La fede biblica e coranica ci ha resi arroganti, prevaricatori. L’induismo della reincarnazione educa a percepire l’essere umano come una tappa di transizione fra diverse forme di vita; impone perciò il rispetto di tutte le specie naturali. (…). Gli Stati-civiltà dell’Oriente prolungano oggi una vicenda ininterrotta dai tempi dei popoli delle steppe, delle orde che traversavano l’Eurasia portando aggressioni militari e religiose. L’Islam fu per molti secoli la fede dei conquistatori stranieri. Nei flussi e riflussi secolari viene sempre il momento in cui l’invasore viene respinto e diventa perseguitato. (…)”. Ha scritto Andrea Satta – pediatra, musicista, scrittore - in “Le nuvole nei giorni cupi dell'atomo”, pubblicato sul quotidiano “l’Unità” del 27 di marzo dell’anno 2011: Cosa sono le nuvole? Sono sogni in movimento. Pezzi di cielo maneggiati dalla fantasia, plastilina in vapore. Stupiti, col naso all’aria, io e Geo le guardiamo rinnovarsi tra le carezze del vento. Siamo in Romagna, nella valle della Marecchia, stamattina a giocare...
- “Guarda un cane! –
- “No, a me sembra l’Australia” – faccio a Geo.

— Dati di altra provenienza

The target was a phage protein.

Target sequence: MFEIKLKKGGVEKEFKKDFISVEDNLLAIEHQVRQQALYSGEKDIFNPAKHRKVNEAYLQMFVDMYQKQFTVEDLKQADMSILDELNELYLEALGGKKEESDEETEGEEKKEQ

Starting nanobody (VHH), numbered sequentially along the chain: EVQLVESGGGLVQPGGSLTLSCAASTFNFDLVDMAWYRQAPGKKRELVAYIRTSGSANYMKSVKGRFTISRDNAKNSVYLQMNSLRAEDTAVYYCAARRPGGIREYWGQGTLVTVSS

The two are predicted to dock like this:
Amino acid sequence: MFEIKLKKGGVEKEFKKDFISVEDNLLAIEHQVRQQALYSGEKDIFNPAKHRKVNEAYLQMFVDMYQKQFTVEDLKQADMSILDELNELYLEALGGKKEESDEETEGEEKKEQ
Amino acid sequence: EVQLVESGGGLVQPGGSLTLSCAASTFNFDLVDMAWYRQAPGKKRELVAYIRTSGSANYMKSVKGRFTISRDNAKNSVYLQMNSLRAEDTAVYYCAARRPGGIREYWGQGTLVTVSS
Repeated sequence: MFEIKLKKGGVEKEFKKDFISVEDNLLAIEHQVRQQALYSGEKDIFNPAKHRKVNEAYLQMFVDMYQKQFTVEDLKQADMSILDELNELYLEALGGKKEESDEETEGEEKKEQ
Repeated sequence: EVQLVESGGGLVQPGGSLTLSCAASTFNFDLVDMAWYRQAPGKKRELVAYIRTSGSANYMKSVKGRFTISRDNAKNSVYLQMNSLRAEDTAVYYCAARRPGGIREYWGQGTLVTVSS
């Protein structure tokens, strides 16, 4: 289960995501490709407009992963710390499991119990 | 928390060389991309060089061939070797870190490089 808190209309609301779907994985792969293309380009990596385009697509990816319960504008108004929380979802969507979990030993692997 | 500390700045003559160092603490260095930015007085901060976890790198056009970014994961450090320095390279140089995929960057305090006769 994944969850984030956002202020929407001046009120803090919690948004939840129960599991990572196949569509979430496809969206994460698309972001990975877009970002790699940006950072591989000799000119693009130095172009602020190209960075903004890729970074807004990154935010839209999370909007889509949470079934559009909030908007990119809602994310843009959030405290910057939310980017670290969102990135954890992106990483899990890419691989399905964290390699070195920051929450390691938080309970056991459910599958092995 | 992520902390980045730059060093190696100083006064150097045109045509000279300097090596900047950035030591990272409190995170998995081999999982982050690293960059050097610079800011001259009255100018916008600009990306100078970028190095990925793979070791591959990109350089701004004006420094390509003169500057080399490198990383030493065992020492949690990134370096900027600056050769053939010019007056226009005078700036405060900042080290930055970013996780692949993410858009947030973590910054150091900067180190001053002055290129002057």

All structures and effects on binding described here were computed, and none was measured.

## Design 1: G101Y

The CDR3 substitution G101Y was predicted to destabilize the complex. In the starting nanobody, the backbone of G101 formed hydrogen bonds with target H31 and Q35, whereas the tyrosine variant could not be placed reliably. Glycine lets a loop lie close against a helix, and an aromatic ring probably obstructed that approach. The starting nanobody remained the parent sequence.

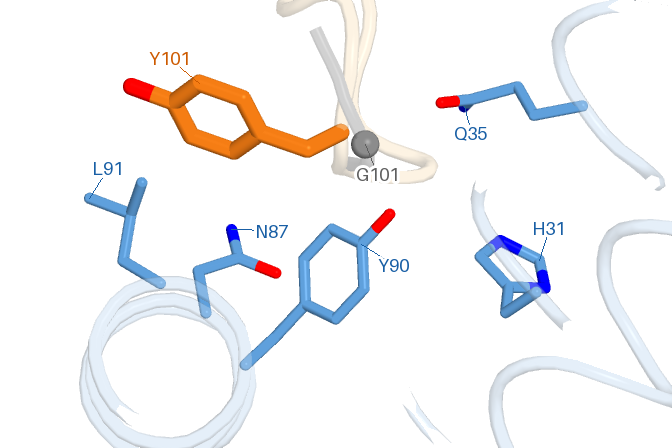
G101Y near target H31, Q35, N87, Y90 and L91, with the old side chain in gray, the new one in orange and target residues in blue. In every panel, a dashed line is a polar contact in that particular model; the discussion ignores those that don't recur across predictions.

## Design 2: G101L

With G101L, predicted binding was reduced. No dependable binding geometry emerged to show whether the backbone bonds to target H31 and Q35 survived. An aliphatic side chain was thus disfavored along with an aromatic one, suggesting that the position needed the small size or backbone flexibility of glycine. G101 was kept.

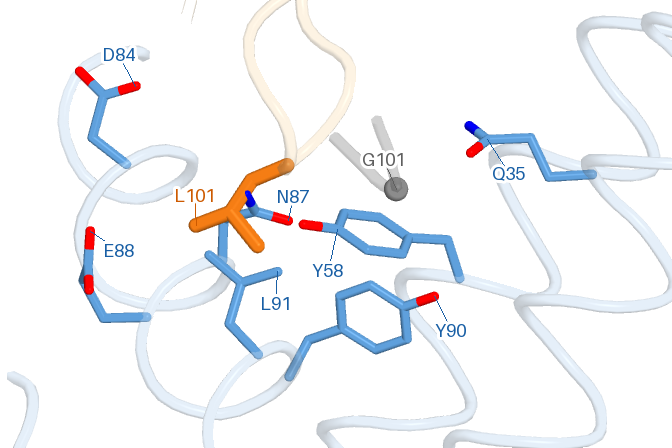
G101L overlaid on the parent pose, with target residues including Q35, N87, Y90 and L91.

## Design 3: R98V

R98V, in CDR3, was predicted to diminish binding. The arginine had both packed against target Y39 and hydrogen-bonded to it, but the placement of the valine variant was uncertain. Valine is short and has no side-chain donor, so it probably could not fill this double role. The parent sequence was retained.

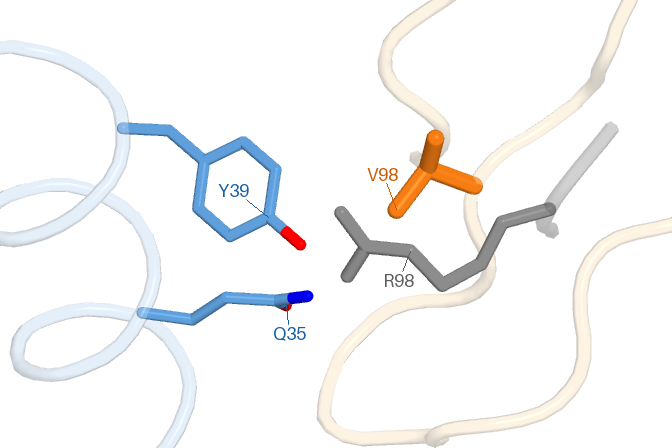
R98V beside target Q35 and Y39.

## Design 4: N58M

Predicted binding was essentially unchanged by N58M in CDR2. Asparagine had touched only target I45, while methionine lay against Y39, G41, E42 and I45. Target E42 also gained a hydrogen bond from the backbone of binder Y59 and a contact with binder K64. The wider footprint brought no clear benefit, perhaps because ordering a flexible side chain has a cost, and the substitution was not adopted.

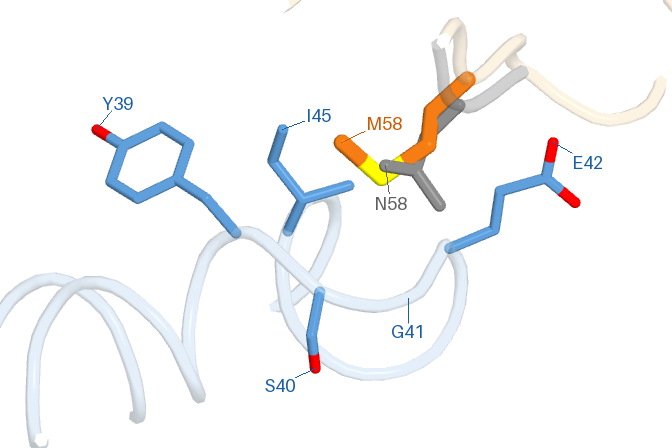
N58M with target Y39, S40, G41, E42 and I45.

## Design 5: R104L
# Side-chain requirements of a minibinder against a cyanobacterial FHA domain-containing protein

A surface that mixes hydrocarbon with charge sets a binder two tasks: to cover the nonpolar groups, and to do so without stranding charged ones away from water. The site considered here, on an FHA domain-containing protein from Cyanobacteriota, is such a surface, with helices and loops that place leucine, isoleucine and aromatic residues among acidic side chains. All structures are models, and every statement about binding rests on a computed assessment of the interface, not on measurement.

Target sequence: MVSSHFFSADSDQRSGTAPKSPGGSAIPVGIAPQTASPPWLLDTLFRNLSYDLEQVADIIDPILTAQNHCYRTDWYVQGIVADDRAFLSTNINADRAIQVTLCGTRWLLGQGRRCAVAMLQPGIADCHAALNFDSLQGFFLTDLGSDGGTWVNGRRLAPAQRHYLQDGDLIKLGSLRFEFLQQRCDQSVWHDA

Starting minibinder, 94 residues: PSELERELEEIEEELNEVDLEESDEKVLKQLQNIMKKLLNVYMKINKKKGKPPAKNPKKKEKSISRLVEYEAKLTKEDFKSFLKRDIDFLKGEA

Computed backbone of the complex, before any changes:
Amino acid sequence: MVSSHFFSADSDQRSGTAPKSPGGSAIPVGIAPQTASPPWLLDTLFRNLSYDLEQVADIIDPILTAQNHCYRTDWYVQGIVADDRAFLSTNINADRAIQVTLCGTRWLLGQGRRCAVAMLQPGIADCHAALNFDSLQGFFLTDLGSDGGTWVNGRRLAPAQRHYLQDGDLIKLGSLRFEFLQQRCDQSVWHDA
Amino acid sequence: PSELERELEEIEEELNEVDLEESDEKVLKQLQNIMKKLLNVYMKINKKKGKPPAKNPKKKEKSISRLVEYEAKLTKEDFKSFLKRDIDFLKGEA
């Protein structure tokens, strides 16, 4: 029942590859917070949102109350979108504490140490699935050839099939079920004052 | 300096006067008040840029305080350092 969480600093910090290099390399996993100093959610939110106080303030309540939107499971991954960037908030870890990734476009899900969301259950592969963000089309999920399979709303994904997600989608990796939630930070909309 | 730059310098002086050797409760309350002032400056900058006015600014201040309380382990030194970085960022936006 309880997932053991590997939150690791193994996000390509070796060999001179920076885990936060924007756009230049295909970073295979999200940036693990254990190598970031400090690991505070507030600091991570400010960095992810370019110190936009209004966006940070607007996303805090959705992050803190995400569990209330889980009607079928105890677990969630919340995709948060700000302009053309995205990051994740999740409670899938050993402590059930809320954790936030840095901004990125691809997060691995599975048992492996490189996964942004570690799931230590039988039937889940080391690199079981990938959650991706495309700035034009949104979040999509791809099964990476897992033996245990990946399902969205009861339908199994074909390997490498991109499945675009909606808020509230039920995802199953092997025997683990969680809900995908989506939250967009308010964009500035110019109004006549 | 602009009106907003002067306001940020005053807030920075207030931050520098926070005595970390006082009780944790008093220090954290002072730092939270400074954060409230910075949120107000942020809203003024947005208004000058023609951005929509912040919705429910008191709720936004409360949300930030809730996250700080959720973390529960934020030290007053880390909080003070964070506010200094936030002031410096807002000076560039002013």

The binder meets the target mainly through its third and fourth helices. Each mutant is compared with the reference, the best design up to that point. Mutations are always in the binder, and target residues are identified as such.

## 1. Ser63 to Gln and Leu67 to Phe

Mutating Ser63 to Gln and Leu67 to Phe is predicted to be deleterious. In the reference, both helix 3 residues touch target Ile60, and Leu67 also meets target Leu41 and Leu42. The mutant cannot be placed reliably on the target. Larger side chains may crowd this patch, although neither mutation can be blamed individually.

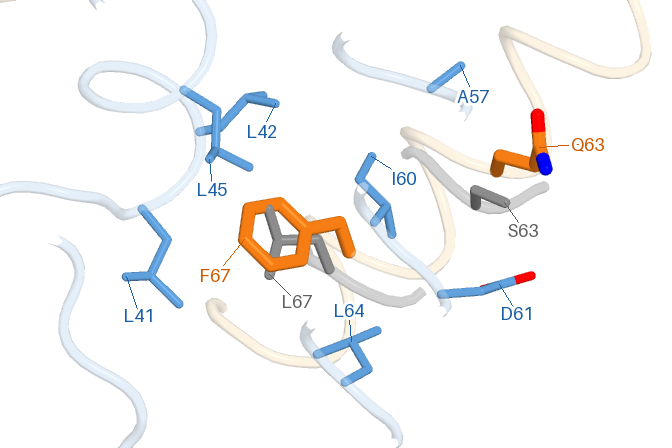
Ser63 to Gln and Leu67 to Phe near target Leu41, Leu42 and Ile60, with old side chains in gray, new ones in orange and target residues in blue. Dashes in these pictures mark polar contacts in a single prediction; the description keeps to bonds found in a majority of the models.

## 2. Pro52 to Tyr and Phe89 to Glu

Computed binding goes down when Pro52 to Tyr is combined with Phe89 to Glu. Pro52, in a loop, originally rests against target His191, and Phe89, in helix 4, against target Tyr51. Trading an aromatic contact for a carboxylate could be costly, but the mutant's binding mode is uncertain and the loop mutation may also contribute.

- “Quella sembra un rospo e quello, un dentifricio e quello, il Giappone” - risponde lui.
- “La nube dovrebbe passare oggi. Si sa, ma non si dice. Passerà, ce l’hanno detto, ma non ci succederà niente, Geo. Io mi sento pure in colpa a pensare a tutti quei morti, mentre ho terrore di immaginare un pico-grammo radioattivo su di noi, sdraiati in mezzo a questo prato, il primo sabato di primavera”.
“Ero su un prato verde anche quel giorno di Chernobyl, sai? Era una domenica dolcissima di aprile. Anche allora il peggio ce lo dissero dopo”.
- “E io?”.
- “No, Geo, tu non c’eri proprio quel giorno, eri fra quelle nuvole. Ecco, sai come funziona? Quando una di quelle più bianche prende le forme di un bambino, quel bambino viene sulla terra …”.
- “C’è una casa col tetto a punta sulla collina tonda-tonda, da quella parte ... Andiamo a vedere cosa si vede da lassù, papà? Si vedranno le radiazioni cadere? O lì saremo sopra la nube?”.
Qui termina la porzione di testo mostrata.